# Records shown:

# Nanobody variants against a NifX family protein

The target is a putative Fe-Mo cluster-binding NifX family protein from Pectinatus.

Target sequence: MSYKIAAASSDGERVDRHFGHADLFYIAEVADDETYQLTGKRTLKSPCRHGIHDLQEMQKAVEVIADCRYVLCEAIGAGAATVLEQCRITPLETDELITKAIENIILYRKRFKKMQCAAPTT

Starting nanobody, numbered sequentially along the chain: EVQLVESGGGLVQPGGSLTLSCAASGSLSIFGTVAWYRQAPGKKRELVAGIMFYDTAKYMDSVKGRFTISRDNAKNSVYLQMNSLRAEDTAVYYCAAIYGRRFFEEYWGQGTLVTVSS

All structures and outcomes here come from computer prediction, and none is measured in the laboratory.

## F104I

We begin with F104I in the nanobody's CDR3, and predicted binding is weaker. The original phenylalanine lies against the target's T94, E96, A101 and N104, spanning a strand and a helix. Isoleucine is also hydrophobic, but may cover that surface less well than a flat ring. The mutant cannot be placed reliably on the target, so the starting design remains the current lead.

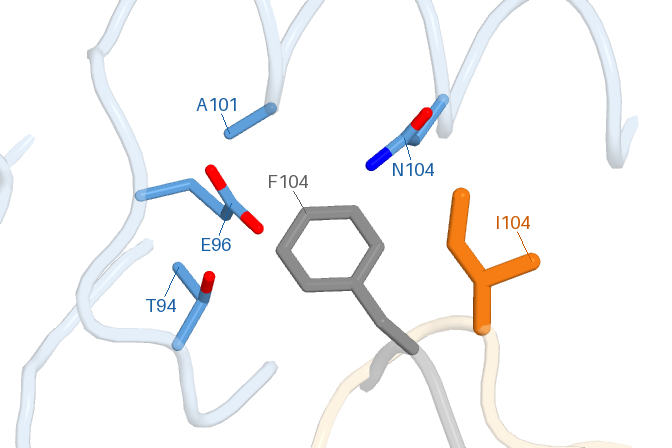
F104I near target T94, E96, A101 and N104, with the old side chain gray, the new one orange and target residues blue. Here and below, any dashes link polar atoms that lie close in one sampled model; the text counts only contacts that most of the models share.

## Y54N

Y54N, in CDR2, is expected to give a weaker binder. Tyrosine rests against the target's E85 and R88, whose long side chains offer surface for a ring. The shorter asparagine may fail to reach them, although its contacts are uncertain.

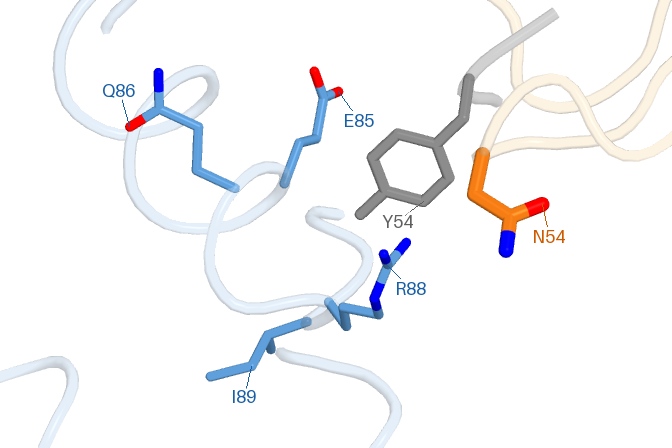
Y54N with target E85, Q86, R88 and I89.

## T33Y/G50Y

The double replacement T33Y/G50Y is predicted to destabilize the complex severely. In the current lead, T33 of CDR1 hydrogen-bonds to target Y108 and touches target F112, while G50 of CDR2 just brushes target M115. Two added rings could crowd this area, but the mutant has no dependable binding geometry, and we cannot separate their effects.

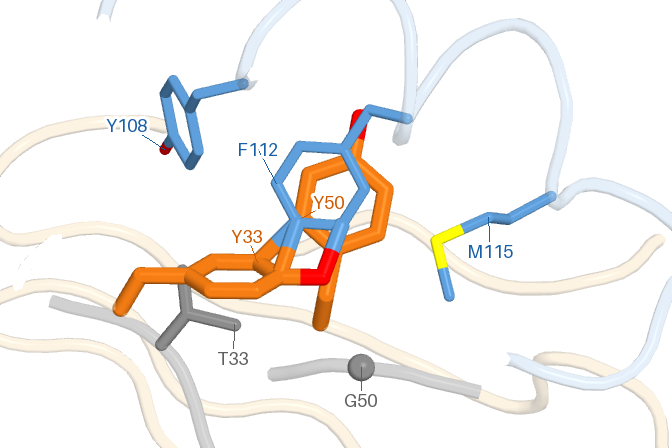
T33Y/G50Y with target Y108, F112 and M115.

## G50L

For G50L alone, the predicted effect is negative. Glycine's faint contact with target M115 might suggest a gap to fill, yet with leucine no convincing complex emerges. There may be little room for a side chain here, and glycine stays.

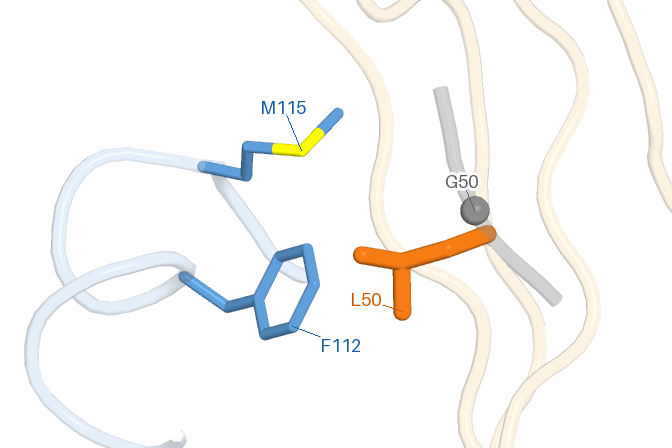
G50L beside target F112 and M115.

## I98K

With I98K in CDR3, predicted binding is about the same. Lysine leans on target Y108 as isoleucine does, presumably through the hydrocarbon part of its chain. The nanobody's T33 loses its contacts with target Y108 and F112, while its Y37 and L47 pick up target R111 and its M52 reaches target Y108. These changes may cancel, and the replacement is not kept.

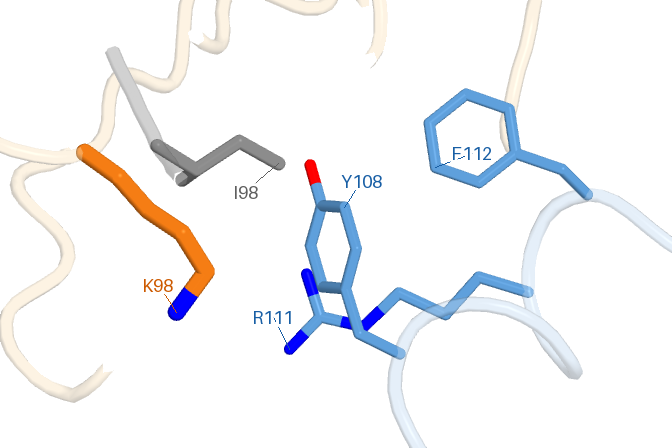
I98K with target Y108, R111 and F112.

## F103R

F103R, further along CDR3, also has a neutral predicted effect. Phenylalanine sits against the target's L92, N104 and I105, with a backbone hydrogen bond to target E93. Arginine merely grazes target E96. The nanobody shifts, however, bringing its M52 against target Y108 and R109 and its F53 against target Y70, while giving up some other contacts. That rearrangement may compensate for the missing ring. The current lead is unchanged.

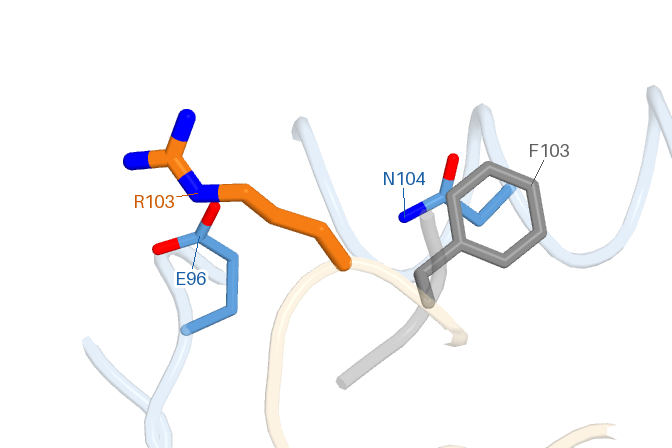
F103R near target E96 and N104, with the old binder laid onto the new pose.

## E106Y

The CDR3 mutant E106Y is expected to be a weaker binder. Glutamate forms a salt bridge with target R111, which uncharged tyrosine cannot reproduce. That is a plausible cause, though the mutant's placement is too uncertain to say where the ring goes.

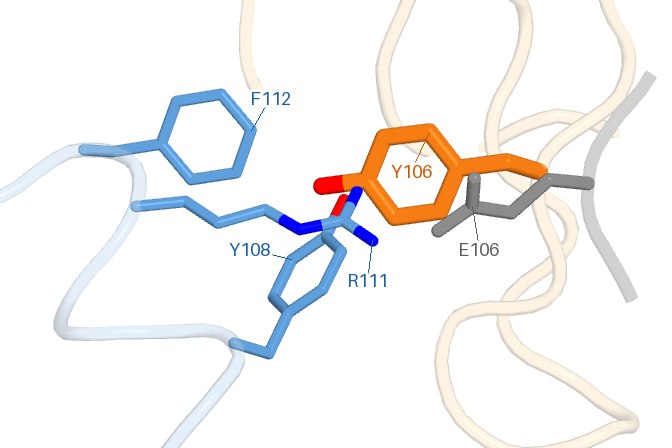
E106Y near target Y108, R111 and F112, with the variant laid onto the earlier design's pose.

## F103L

# Exercise details:
Among the entries above, count the lines that contain the word "from" and give the number by itself.

# Solution for this problem:
2